━━━━━ Supplied records
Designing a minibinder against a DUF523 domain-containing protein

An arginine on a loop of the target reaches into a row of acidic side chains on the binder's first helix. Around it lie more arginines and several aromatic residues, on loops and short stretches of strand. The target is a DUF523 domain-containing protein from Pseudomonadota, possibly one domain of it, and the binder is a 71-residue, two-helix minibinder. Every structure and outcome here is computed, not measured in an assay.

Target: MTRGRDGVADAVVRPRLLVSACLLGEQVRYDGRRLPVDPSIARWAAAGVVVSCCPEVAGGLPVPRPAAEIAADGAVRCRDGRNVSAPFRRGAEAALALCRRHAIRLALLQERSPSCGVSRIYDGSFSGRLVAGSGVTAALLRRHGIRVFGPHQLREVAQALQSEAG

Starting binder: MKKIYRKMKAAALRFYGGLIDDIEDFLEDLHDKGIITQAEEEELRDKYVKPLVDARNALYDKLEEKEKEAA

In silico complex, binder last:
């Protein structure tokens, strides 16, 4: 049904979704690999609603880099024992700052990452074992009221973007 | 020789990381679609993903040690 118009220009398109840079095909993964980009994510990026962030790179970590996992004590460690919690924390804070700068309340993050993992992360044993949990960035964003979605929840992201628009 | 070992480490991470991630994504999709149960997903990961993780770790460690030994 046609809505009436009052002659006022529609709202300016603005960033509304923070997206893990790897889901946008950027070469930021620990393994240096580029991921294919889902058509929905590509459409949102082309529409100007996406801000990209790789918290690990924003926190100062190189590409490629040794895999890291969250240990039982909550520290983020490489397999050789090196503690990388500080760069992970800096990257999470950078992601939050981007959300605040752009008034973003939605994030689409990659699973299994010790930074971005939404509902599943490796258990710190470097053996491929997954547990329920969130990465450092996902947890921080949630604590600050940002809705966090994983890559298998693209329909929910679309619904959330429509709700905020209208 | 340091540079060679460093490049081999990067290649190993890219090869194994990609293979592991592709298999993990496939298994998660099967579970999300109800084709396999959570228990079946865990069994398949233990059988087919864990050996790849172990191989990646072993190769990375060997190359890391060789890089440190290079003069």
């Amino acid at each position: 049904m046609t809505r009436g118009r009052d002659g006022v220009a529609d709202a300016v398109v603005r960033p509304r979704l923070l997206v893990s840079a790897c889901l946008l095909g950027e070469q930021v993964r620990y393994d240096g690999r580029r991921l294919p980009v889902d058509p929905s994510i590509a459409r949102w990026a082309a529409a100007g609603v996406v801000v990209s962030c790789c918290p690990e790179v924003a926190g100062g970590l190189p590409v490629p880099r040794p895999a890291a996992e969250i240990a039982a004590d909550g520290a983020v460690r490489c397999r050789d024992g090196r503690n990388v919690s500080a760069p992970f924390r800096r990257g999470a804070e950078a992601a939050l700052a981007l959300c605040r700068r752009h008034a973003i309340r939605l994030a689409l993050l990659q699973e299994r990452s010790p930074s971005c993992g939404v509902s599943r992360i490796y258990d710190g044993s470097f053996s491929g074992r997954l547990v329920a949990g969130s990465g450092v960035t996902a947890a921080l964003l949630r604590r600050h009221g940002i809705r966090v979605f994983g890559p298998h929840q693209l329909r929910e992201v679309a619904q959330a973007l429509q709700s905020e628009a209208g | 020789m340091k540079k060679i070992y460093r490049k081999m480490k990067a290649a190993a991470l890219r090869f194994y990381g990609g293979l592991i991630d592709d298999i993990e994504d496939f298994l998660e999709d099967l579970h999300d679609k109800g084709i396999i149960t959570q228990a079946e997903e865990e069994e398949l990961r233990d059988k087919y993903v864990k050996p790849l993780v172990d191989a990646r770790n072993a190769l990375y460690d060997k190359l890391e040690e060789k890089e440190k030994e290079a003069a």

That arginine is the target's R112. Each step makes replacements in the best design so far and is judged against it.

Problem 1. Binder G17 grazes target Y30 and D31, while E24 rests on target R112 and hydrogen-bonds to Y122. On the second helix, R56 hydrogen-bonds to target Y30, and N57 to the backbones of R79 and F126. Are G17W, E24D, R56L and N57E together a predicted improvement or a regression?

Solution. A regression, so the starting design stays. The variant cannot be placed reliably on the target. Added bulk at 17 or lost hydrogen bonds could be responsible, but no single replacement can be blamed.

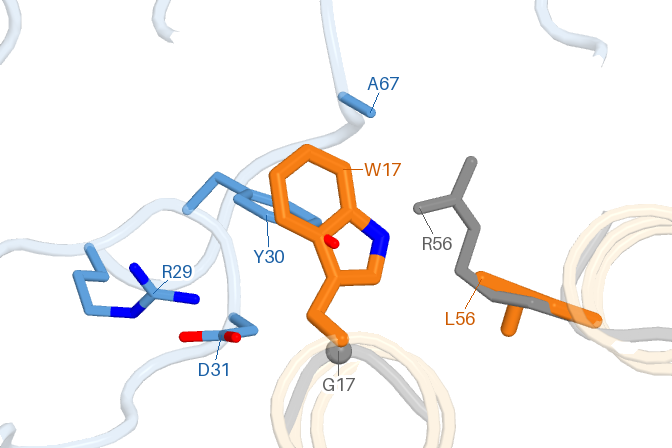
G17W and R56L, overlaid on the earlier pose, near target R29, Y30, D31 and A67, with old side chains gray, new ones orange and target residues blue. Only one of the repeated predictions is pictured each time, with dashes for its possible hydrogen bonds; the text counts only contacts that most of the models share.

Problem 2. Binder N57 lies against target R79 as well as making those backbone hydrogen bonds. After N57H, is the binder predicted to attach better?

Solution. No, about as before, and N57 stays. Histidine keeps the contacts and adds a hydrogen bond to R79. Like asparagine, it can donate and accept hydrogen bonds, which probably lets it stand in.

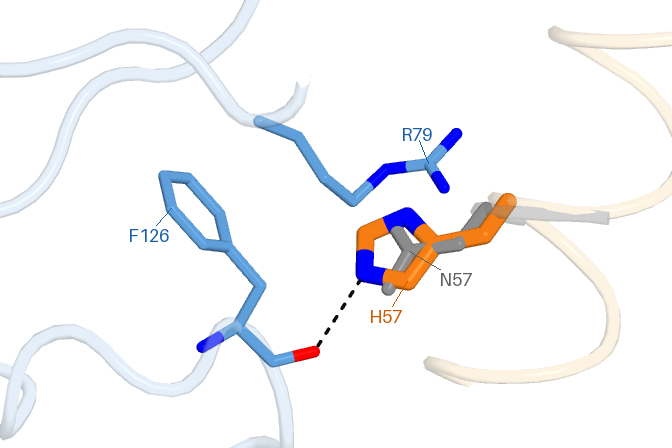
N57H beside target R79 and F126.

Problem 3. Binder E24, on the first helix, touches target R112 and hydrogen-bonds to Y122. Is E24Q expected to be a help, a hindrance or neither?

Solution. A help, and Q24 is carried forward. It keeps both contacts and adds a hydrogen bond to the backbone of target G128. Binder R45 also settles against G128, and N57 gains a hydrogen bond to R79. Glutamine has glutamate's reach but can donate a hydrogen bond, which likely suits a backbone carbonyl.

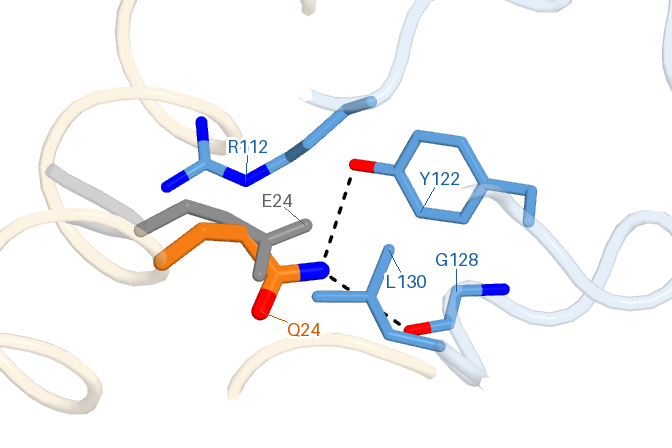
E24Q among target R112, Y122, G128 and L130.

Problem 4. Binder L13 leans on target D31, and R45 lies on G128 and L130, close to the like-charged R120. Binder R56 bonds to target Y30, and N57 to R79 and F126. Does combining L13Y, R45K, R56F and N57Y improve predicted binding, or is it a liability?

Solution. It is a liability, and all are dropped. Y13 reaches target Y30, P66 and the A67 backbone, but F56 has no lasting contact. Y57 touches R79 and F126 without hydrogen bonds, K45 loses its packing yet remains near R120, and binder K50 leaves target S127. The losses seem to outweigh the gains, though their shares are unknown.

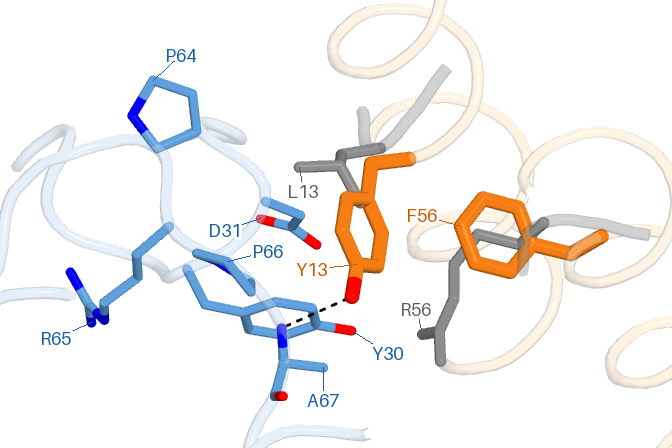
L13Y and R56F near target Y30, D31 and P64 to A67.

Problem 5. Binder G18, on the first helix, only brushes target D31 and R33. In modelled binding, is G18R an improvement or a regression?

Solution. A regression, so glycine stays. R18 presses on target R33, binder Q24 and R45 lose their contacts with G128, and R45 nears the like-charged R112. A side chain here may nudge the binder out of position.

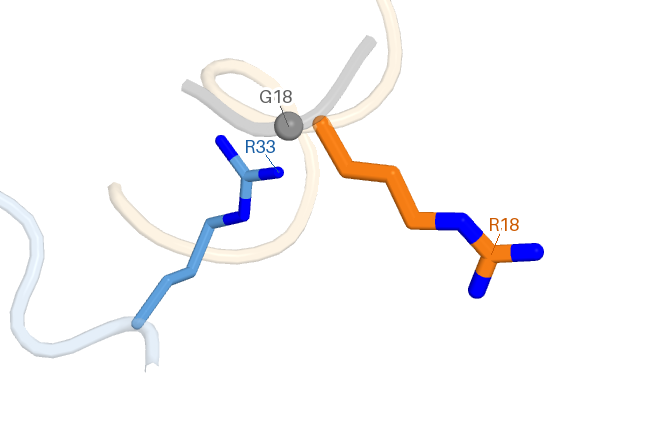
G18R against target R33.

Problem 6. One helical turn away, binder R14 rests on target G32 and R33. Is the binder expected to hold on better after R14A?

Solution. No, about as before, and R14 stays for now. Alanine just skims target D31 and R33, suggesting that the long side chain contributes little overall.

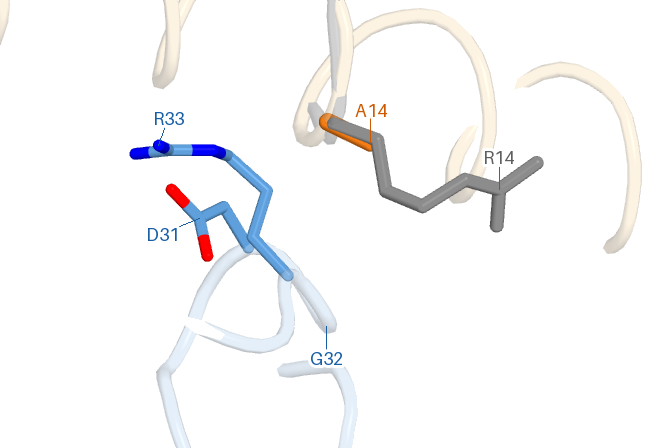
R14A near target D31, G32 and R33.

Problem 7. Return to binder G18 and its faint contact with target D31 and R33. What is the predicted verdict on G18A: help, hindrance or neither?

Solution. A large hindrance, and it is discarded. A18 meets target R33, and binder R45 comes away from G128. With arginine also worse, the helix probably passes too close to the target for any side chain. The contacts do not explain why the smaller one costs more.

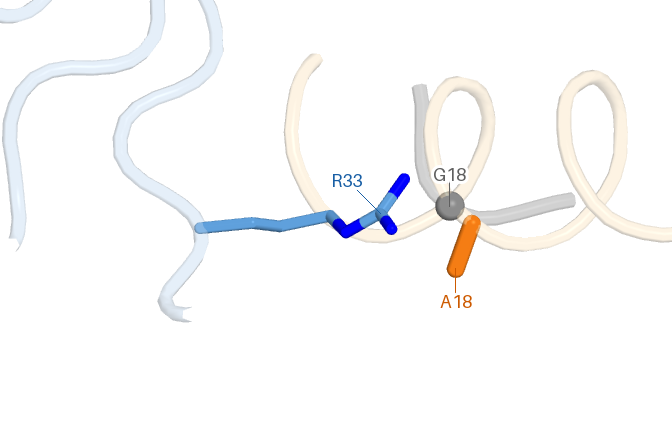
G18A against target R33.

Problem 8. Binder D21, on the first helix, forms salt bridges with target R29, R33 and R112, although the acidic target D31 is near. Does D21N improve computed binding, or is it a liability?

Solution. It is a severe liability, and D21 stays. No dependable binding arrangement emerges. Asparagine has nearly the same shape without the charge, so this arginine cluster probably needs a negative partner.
━━━━━━━━━━
Retype the lines above exactly, no pictures.

■ Response for this exercise
Designing a minibinder against a DUF523 domain-containing protein

An arginine on a loop of the target reaches into a row of acidic side chains on the binder's first helix. Around it lie more arginines and several aromatic residues, on loops and short stretches of strand. The target is a DUF523 domain-containing protein from Pseudomonadota, possibly one domain of it, and the binder is a 71-residue, two-helix minibinder. Every structure and outcome here is computed, not measured in an assay.

Target: MTRGRDGVADAVVRPRLLVSACLLGEQVRYDGRRLPVDPSIARWAAAGVVVSCCPEVAGGLPVPRPAAEIAADGAVRCRDGRNVSAPFRRGAEAALALCRRHAIRLALLQERSPSCGVSRIYDGSFSGRLVAGSGVTAALLRRHGIRVFGPHQLREVAQALQSEAG

Starting binder: MKKIYRKMKAAALRFYGGLIDDIEDFLEDLHDKGIITQAEEEELRDKYVKPLVDARNALYDKLEEKEKEAA

In silico complex, binder last:
């Protein structure tokens, strides 16, 4: 049904979704690999609603880099024992700052990452074992009221973007 | 020789990381679609993903040690 118009220009398109840079095909993964980009994510990026962030790179970590996992004590460690919690924390804070700068309340993050993992992360044993949990960035964003979605929840992201628009 | 070992480490991470991630994504999709149960997903990961993780770790460690030994 046609809505009436009052002659006022529609709202300016603005960033509304923070997206893990790897889901946008950027070469930021620990393994240096580029991921294919889902058509929905590509459409949102082309529409100007996406801000990209790789918290690990924003926190100062190189590409490629040794895999890291969250240990039982909550520290983020490489397999050789090196503690990388500080760069992970800096990257999470950078992601939050981007959300605040752009008034973003939605994030689409990659699973299994010790930074971005939404509902599943490796258990710190470097053996491929997954547990329920969130990465450092996902947890921080949630604590600050940002809705966090994983890559298998693209329909929910679309619904959330429509709700905020209208 | 340091540079060679460093490049081999990067290649190993890219090869194994990609293979592991592709298999993990496939298994998660099967579970999300109800084709396999959570228990079946865990069994398949233990059988087919864990050996790849172990191989990646072993190769990375060997190359890391060789890089440190290079003069």
């Amino acid at each position: 049904m046609t809505r009436g118009r009052d002659g006022v220009a529609d709202a300016v398109v603005r960033p509304r979704l923070l997206v893990s840079a790897c889901l946008l095909g950027e070469q930021v993964r620990y393994d240096g690999r580029r991921l294919p980009v889902d058509p929905s994510i590509a459409r949102w990026a082309a529409a100007g609603v996406v801000v990209s962030c790789c918290p690990e790179v924003a926190g100062g970590l190189p590409v490629p880099r040794p895999a890291a996992e969250i240990a039982a004590d909550g520290a983020v460690r490489c397999r050789d024992g090196r503690n990388v919690s500080a760069p992970f924390r800096r990257g999470a804070e950078a992601a939050l700052a981007l959300c605040r700068r752009h008034a973003i309340r939605l994030a689409l993050l990659q699973e299994r990452s010790p930074s971005c993992g939404v509902s599943r992360i490796y258990d710190g044993s470097f053996s491929g074992r997954l547990v329920a949990g969130s990465g450092v960035t996902a947890a921080l964003l949630r604590r600050h009221g940002i809705r966090v979605f994983g890559p298998h929840q693209l329909r929910e992201v679309a619904q959330a973007l429509q709700s905020e628009a209208g | 020789m340091k540079k060679i070992y460093r490049k081999m480490k990067a290649a190993a991470l890219r090869f194994y990381g990609g293979l592991i991630d592709d298999i993990e994504d496939f298994l998660e999709d099967l579970h999300d679609k109800g084709i396999i149960t959570q228990a079946e997903e865990e069994e398949l990961r233990d059988k087919y993903v864990k050996p790849l993780v172990d191989a990646r770790n072993a190769l990375y460690d060997k190359l890391e040690e060789k890089e440190k030994e290079a003069a």

That arginine is the target's R112. Each step makes replacements in the best design so far and is judged against it.

Problem 1. Binder G17 grazes target Y30 and D31, while E24 rests on target R112 and hydrogen-bonds to Y122. On the second helix, R56 hydrogen-bonds to target Y30, and N57 to the backbones of R79 and F126. Are G17W, E24D, R56L and N57E together a predicted improvement or a regression?

Solution. A regression, so the starting design stays. The variant cannot be placed reliably on the target. Added bulk at 17 or lost hydrogen bonds could be responsible, but no single replacement can be blamed.

G17W and R56L, overlaid on the earlier pose, near target R29, Y30, D31 and A67, with old side chains gray, new ones orange and target residues blue. Only one of the repeated predictions is pictured each time, with dashes for its possible hydrogen bonds; the text counts only contacts that most of the models share.

Problem 2. Binder N57 lies against target R79 as well as making those backbone hydrogen bonds. After N57H, is the binder predicted to attach better?

Solution. No, about as before, and N57 stays. Histidine keeps the contacts and adds a hydrogen bond to R79. Like asparagine, it can donate and accept hydrogen bonds, which probably lets it stand in.

N57H beside target R79 and F126.

Problem 3. Binder E24, on the first helix, touches target R112 and hydrogen-bonds to Y122. Is E24Q expected to be a help, a hindrance or neither?

Solution. A help, and Q24 is carried forward. It keeps both contacts and adds a hydrogen bond to the backbone of target G128. Binder R45 also settles against G128, and N57 gains a hydrogen bond to R79. Glutamine has glutamate's reach but can donate a hydrogen bond, which likely suits a backbone carbonyl.

E24Q among target R112, Y122, G128 and L130.

Problem 4. Binder L13 leans on target D31, and R45 lies on G128 and L130, close to the like-charged R120. Binder R56 bonds to target Y30, and N57 to R79 and F126. Does combining L13Y, R45K, R56F and N57Y improve predicted binding, or is it a liability?

Solution. It is a liability, and all are dropped. Y13 reaches target Y30, P66 and the A67 backbone, but F56 has no lasting contact. Y57 touches R79 and F126 without hydrogen bonds, K45 loses its packing yet remains near R120, and binder K50 leaves target S127. The losses seem to outweigh the gains, though their shares are unknown.

L13Y and R56F near target Y30, D31 and P64 to A67.

Problem 5. Binder G18, on the first helix, only brushes target D31 and R33. In modelled binding, is G18R an improvement or a regression?

Solution. A regression, so glycine stays. R18 presses on target R33, binder Q24 and R45 lose their contacts with G128, and R45 nears the like-charged R112. A side chain here may nudge the binder out of position.

G18R against target R33.

Problem 6. One helical turn away, binder R14 rests on target G32 and R33. Is the binder expected to hold on better after R14A?

Solution. No, about as before, and R14 stays for now. Alanine just skims target D31 and R33, suggesting that the long side chain contributes little overall.

R14A near target D31, G32 and R33.

Problem 7. Return to binder G18 and its faint contact with target D31 and R33. What is the predicted verdict on G18A: help, hindrance or neither?

Solution. A large hindrance, and it is discarded. A18 meets target R33, and binder R45 comes away from G128. With arginine also worse, the helix probably passes too close to the target for any side chain. The contacts do not explain why the smaller one costs more.

G18A against target R33.

Problem 8. Binder D21, on the first helix, forms salt bridges with target R29, R33 and R112, although the acidic target D31 is near. Does D21N improve computed binding, or is it a liability?

Solution. It is a severe liability, and D21 stays. No dependable binding arrangement emerges. Asparagine has nearly the same shape without the charge, so this arginine cluster probably needs a negative partner.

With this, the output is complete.